▶ PROVIDED ENTRIES:
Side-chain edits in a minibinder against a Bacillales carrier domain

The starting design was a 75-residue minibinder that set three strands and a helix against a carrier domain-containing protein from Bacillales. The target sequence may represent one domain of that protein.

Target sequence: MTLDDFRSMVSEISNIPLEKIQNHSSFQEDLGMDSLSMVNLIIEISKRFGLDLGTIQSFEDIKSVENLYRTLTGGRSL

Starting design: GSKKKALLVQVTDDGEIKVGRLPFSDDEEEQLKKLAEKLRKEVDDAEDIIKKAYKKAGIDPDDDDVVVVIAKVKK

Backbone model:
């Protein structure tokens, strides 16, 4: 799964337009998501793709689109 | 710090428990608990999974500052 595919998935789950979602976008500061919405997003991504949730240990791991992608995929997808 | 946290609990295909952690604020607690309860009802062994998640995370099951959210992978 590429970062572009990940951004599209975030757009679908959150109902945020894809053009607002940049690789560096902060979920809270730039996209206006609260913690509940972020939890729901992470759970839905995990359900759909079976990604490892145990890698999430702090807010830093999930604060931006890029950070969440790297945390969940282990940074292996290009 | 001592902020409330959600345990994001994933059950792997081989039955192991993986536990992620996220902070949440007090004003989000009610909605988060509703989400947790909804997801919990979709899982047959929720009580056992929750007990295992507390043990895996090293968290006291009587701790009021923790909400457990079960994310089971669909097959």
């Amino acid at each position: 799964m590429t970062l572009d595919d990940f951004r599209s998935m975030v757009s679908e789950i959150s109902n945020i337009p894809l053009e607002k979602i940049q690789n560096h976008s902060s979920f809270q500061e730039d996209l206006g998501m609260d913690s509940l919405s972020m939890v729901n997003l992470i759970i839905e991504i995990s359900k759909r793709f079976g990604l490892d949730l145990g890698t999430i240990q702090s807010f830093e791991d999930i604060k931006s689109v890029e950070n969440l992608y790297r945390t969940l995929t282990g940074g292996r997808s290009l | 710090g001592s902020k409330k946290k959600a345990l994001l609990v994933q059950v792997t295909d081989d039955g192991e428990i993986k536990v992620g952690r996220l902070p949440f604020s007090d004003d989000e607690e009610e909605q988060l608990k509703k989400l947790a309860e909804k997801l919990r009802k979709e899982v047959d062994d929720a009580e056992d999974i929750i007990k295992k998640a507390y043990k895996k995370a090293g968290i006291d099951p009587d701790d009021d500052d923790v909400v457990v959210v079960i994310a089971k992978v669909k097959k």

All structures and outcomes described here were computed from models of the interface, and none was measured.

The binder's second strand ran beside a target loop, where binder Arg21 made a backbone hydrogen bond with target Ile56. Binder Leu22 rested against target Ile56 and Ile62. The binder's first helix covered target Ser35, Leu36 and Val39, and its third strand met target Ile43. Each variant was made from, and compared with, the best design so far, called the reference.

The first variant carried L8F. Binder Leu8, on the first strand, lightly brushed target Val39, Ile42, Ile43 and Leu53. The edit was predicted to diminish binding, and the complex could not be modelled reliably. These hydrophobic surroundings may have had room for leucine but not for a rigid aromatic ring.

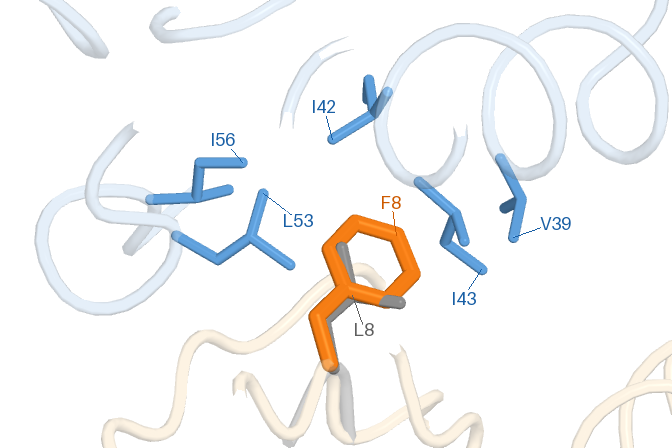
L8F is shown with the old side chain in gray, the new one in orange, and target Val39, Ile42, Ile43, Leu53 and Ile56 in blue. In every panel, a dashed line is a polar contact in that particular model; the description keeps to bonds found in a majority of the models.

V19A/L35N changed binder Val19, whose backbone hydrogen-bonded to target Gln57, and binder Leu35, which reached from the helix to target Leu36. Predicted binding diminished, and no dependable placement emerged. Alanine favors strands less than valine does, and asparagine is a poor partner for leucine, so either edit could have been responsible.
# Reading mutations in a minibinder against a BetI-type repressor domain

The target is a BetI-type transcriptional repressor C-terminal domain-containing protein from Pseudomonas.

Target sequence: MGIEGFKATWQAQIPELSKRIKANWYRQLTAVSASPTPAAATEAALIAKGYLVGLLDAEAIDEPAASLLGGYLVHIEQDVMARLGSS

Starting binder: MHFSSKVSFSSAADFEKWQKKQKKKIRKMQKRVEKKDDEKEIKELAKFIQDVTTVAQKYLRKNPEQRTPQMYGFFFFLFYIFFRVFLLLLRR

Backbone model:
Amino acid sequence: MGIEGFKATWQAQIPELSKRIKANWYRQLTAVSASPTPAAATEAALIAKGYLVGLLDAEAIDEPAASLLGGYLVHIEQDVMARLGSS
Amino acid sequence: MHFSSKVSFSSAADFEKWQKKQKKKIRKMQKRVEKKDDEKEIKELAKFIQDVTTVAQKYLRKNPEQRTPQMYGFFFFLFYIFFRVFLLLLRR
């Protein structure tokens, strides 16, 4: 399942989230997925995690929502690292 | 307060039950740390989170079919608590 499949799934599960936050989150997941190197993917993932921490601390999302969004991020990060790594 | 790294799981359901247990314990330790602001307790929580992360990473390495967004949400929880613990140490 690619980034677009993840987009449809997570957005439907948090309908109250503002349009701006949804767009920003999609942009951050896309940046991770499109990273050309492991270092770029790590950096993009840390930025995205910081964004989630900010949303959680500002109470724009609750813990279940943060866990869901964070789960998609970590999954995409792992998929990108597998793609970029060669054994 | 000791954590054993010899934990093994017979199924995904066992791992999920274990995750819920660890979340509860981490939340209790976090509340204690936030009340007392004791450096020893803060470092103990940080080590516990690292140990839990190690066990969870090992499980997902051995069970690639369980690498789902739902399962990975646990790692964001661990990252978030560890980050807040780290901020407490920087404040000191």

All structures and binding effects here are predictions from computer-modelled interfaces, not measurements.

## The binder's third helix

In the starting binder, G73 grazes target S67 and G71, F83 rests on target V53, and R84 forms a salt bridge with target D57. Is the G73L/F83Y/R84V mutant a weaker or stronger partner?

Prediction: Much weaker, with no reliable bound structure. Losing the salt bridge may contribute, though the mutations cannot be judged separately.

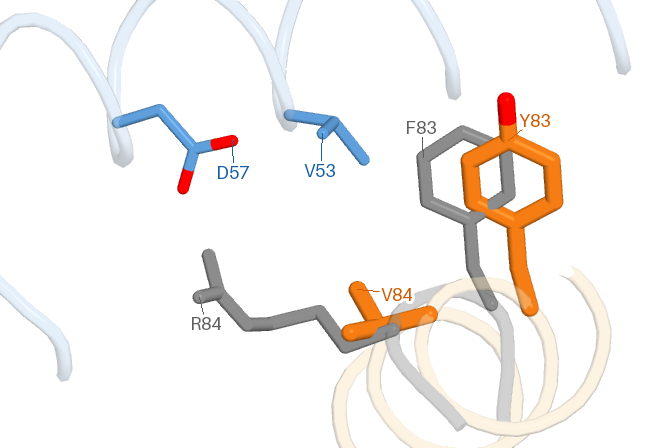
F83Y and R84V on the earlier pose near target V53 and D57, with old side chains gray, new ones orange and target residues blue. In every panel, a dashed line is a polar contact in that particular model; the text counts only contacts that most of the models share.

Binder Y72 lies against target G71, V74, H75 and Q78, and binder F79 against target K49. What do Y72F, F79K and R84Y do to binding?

▶ WHAT YOU NEED TO DO: Where a line of the listing includes the word "salt", add it to the tally, and give the final number and nothing more.

▶ ANSWER BELOW: 2